The child made no disclosure regarding how he sustained his injuries. The forensic physician could not rule in or out child sexual abuse.

The social worker told the court the Tusla child protection team was assessing both the concerns of physical and sexual abuse and told the court that no action would be taken regarding the foster carer’s two birth children until their assessment was concluded. The two foster children had been removed.

Homelessness

In six of the cases the project reported on, the mother was homeless at the time the case was being heard, though this was not the immediate cause of the application to take the children into care. 

The project said drugs, alcohol abuse and domestic violence continue to play “a major role” in decisions by Tusla to see interim care ordered, often followed by applications for full care orders. 

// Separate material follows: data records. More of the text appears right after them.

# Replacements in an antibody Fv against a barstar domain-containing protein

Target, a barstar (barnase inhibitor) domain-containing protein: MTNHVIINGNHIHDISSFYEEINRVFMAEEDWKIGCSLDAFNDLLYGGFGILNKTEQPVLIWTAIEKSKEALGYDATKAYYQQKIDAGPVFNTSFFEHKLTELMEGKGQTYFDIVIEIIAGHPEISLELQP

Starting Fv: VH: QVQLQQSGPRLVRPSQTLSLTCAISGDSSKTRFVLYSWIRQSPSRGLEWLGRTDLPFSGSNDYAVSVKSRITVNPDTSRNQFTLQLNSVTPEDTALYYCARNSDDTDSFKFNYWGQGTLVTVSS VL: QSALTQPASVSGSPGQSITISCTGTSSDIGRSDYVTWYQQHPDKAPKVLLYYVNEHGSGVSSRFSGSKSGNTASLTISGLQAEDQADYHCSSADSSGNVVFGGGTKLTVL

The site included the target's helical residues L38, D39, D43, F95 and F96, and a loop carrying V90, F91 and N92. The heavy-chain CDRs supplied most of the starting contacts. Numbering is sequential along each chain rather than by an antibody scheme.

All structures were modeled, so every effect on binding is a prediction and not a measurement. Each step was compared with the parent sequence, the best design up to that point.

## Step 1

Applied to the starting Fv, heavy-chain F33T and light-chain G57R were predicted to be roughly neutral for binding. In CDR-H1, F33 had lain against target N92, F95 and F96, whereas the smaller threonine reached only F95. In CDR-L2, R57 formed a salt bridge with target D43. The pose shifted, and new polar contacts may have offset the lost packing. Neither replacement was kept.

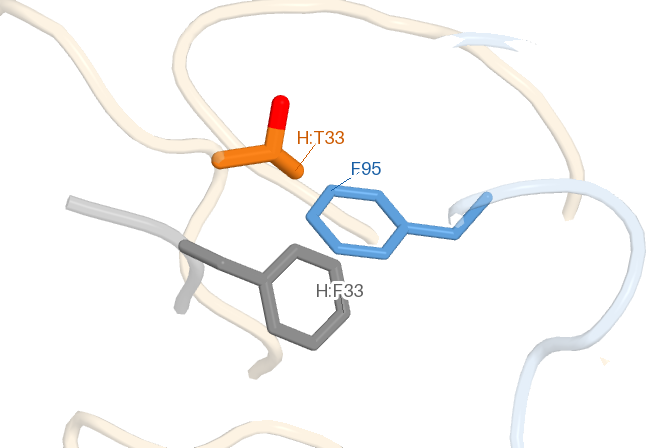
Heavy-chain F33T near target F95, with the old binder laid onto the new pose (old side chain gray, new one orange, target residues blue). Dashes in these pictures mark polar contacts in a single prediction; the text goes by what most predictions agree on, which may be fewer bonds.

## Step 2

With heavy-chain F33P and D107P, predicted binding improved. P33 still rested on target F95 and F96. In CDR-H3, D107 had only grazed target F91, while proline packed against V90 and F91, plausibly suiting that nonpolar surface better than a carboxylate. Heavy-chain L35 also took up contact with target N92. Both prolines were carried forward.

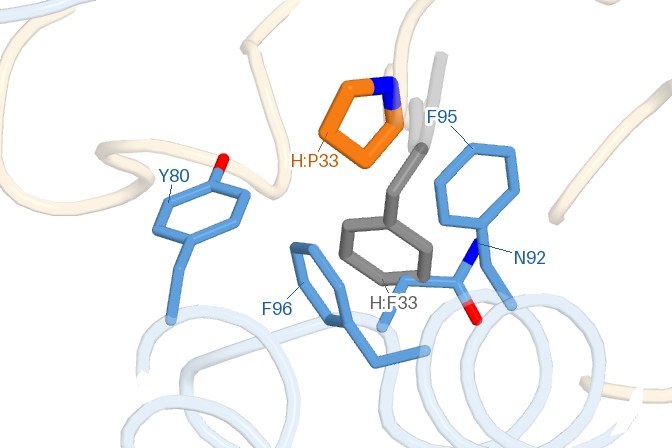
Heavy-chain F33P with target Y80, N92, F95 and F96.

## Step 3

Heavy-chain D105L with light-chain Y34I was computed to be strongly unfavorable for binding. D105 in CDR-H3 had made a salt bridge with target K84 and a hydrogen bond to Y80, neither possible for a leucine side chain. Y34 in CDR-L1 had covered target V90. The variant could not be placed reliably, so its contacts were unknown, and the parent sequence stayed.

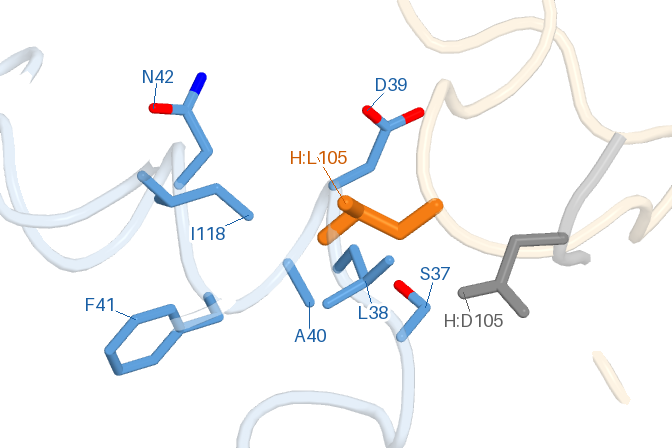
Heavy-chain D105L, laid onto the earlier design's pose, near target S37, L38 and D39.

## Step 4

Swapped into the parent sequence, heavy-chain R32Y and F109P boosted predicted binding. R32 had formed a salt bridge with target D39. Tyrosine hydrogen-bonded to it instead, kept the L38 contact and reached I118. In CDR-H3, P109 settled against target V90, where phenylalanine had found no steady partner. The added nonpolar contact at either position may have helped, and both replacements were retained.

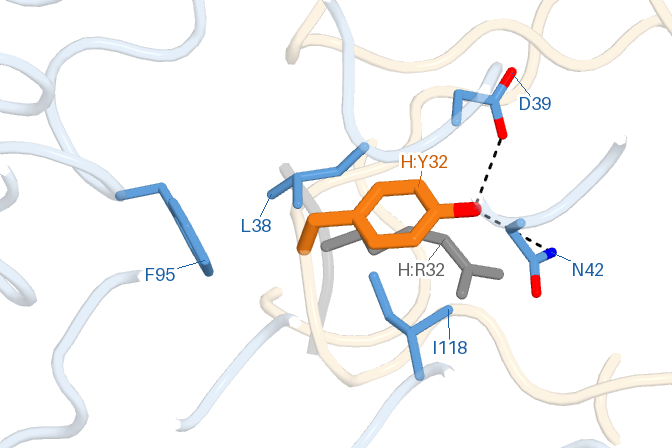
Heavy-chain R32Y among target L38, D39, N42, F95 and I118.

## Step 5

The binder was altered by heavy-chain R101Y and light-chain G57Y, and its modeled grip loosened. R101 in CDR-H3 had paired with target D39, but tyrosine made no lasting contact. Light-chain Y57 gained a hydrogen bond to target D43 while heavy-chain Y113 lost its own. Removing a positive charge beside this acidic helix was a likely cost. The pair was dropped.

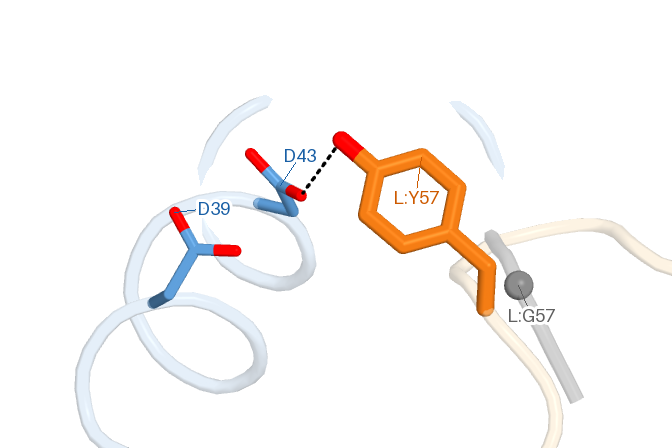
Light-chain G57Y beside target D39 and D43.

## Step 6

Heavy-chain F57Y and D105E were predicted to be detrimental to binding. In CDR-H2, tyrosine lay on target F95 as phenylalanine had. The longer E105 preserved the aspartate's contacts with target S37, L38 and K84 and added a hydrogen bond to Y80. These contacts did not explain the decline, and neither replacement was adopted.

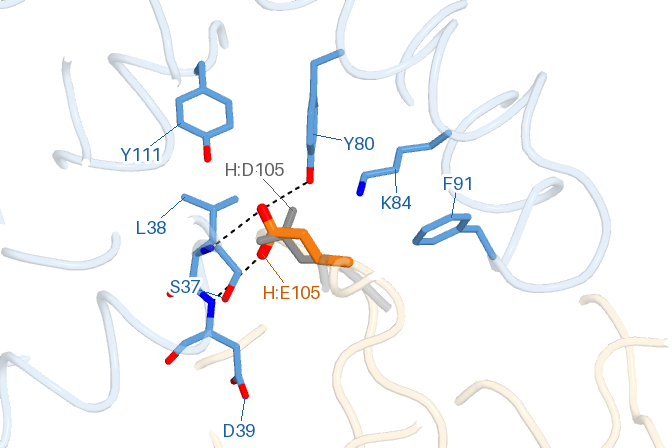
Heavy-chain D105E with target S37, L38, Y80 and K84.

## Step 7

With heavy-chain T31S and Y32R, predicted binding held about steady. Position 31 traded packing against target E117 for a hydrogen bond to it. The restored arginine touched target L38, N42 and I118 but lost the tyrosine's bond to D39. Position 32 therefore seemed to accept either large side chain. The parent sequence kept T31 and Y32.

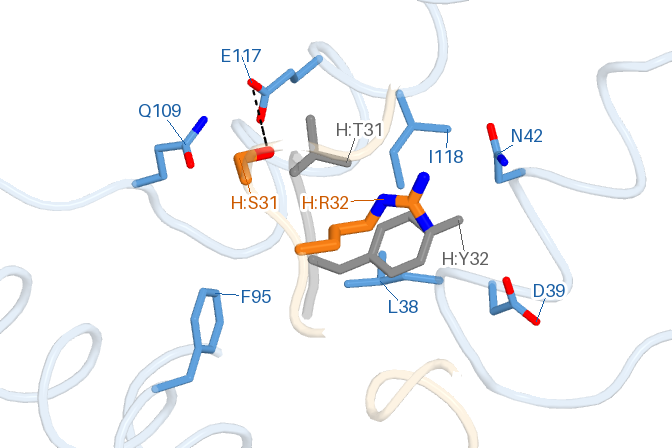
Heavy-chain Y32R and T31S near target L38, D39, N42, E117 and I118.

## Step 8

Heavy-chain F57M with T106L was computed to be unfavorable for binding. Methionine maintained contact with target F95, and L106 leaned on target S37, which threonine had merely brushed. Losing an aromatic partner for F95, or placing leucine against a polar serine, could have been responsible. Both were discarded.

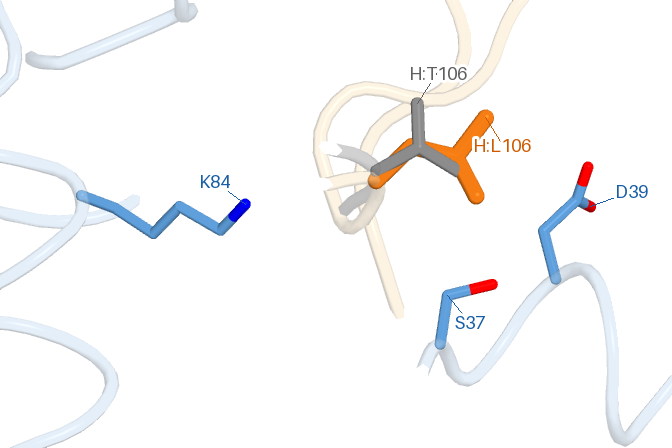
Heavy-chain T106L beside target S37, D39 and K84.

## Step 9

However in a number of cases where the possibility of reunification arose, this was made much more difficult due to the mother’s homelessness. 

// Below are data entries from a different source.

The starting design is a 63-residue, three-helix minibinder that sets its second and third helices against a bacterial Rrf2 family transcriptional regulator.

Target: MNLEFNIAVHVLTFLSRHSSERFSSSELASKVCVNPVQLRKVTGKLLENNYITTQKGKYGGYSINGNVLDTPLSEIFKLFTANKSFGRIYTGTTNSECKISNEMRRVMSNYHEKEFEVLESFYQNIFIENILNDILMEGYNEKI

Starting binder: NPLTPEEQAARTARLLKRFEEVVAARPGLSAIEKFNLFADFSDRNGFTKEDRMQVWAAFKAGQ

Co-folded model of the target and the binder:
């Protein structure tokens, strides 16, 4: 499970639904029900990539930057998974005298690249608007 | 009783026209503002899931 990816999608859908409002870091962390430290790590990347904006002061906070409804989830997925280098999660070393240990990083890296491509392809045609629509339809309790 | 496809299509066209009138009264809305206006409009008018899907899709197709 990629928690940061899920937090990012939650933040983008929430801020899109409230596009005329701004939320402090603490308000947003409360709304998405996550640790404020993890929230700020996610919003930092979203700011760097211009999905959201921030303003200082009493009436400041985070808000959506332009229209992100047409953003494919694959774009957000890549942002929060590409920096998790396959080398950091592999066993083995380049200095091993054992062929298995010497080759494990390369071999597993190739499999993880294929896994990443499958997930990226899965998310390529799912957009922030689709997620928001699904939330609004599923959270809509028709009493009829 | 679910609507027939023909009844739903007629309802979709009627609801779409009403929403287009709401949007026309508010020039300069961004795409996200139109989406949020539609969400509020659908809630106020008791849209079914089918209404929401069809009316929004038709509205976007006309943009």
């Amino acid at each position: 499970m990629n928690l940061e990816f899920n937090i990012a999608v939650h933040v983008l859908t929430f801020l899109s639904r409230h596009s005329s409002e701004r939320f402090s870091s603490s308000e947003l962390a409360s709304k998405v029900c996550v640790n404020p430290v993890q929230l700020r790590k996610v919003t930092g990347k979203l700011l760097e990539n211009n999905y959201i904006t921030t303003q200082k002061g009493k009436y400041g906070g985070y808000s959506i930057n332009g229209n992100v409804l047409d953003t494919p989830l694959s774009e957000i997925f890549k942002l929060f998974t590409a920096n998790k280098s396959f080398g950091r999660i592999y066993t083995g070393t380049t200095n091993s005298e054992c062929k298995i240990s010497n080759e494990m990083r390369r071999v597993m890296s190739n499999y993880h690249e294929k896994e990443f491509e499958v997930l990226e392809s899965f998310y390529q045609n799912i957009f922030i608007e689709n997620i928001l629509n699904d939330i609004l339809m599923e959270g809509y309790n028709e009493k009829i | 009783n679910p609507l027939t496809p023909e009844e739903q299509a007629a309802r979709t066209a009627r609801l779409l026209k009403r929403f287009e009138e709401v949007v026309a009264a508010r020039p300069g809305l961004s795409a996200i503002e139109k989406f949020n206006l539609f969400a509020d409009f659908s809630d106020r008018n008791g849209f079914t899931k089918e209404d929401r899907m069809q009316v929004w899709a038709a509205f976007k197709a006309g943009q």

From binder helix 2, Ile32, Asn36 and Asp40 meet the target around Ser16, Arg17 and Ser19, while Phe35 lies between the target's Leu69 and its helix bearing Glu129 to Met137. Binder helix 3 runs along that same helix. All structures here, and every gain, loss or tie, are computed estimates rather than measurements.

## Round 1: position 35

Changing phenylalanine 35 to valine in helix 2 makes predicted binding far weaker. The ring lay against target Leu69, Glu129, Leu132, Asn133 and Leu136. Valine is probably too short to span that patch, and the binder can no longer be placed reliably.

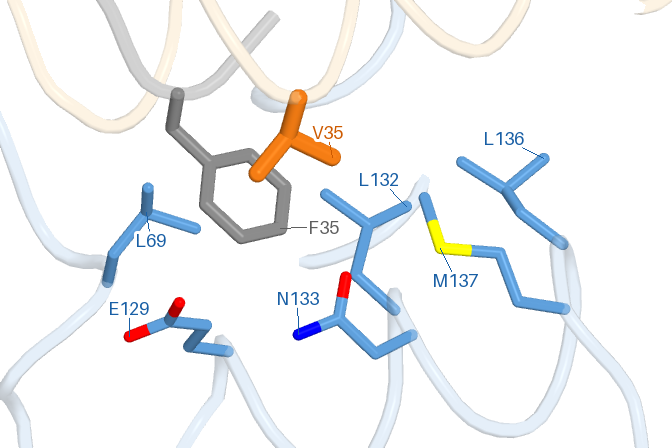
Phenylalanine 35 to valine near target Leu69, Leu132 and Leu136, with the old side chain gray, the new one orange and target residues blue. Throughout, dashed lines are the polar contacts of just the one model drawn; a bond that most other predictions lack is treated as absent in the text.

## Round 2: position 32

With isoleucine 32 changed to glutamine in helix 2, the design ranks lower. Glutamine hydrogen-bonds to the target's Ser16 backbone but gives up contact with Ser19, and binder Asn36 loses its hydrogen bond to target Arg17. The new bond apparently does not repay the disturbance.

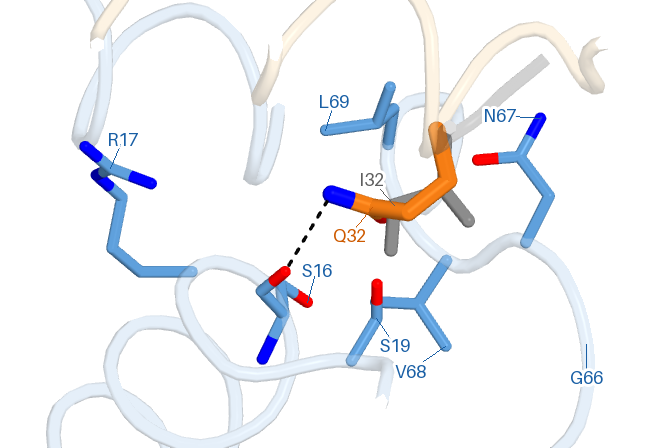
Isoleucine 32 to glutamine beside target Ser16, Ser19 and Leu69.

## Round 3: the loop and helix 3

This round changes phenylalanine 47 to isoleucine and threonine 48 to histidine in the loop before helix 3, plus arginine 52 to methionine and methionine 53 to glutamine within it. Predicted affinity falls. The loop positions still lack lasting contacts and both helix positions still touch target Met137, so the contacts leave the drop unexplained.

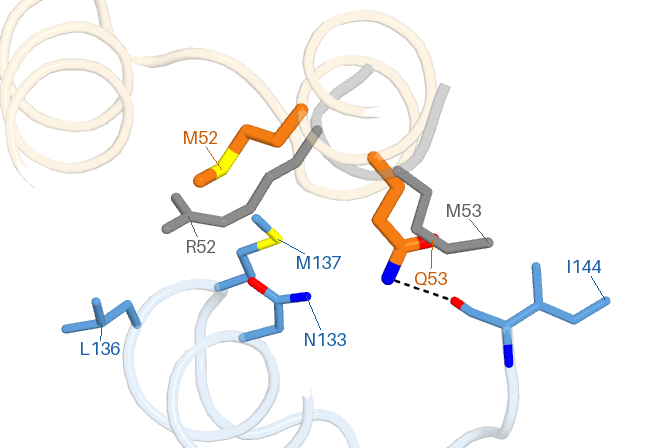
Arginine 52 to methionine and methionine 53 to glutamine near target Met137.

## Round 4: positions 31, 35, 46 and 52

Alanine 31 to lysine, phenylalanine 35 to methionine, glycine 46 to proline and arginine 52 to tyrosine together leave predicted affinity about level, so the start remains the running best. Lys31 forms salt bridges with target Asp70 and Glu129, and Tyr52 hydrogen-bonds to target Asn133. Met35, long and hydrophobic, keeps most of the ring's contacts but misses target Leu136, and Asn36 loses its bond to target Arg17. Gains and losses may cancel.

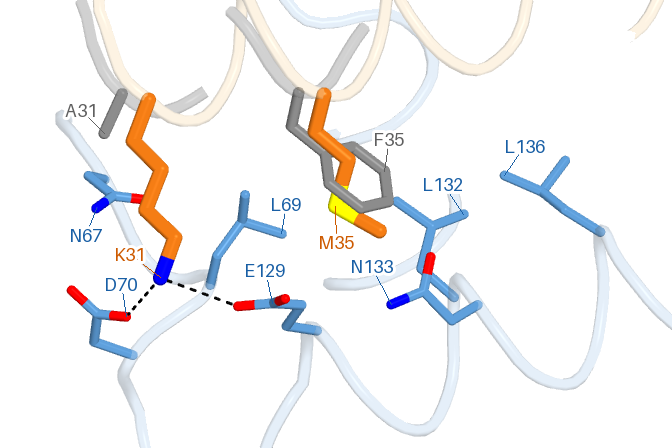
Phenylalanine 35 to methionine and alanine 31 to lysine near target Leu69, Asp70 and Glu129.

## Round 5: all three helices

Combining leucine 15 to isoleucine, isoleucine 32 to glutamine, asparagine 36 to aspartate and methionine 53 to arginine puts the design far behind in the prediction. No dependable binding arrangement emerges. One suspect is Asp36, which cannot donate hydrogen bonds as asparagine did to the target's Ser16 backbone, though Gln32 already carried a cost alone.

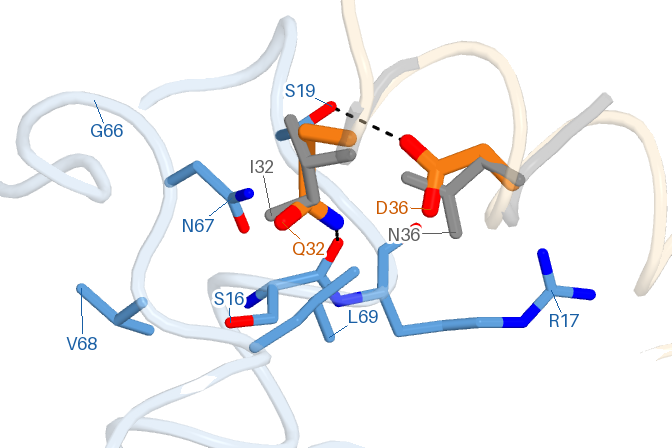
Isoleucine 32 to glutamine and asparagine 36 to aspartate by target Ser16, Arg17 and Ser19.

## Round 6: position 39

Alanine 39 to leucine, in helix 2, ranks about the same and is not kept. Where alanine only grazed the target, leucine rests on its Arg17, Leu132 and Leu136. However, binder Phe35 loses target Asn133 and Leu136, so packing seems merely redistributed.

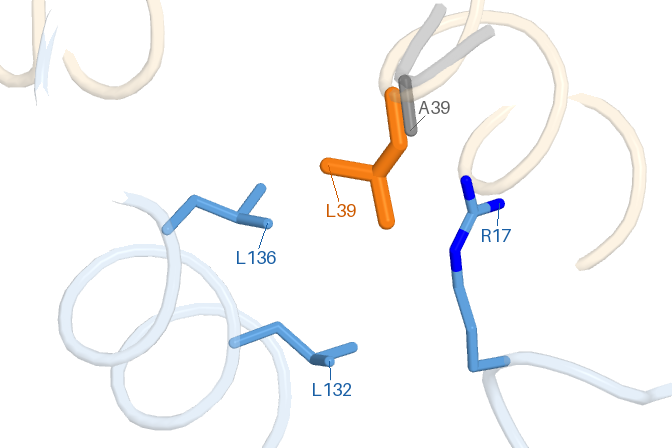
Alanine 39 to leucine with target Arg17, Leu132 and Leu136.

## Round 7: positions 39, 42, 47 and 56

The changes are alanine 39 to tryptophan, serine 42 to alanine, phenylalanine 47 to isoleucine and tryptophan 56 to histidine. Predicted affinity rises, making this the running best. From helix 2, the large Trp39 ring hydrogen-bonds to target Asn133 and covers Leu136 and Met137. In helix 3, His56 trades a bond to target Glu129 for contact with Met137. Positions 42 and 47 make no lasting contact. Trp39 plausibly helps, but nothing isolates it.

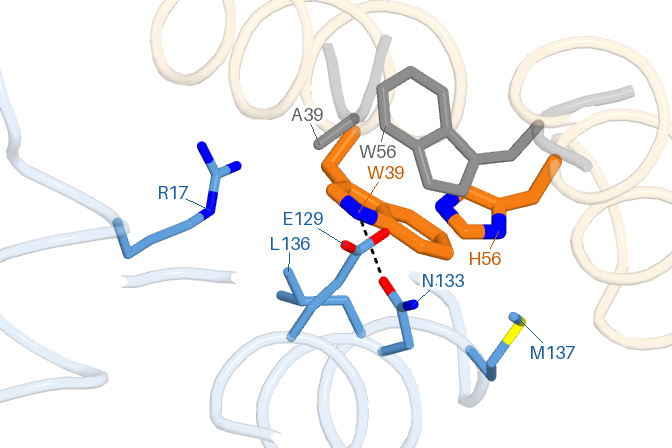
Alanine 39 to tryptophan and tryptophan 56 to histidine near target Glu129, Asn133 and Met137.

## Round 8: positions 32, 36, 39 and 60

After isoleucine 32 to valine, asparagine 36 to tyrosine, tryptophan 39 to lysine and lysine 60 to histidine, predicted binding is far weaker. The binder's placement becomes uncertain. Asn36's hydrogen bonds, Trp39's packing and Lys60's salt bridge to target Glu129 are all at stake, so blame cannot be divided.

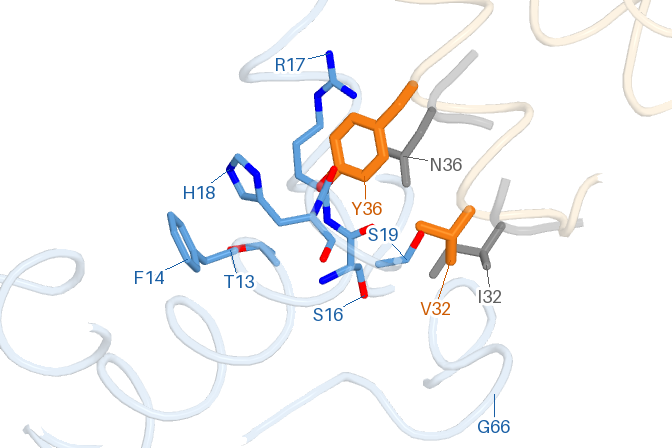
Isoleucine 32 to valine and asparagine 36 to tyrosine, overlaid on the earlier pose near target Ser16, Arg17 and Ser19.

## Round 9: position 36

Three of the reports concern situations where new-born infants were taken into care around the time of their birth. Two were challenged in the higher courts. In one, the High Court found that the forcible removal of a day-old baby from its breast-feeding mother was disproportionate, as alternatives had not been considered.

The vulnerability of some children from ethnic minorities is also revealed in this volume of reports from the project. In one case the court heard a child’s mother, who was from an Asian background, was very vulnerable and it was suspected she was being forced into a marriage.

The social workers met with the mother following an allegation that she had been raped. She said they attempted to meet with a disability service but the mother cancelled. The mother was also going to meet with an Islamic association.A psychological assessment was ordered.

Commenting on the latest volume, the CCLRP director, Dr Carol Coulter, said it is “worrying that homelessness is emerging as an additional factor keeping children in care”.

“We are now seeing cases where parents are addressing the problems that led to their children going into care on an interim basis, but even when those problems have been addressed, judges are reluctant to send children back to parents who are homeless.”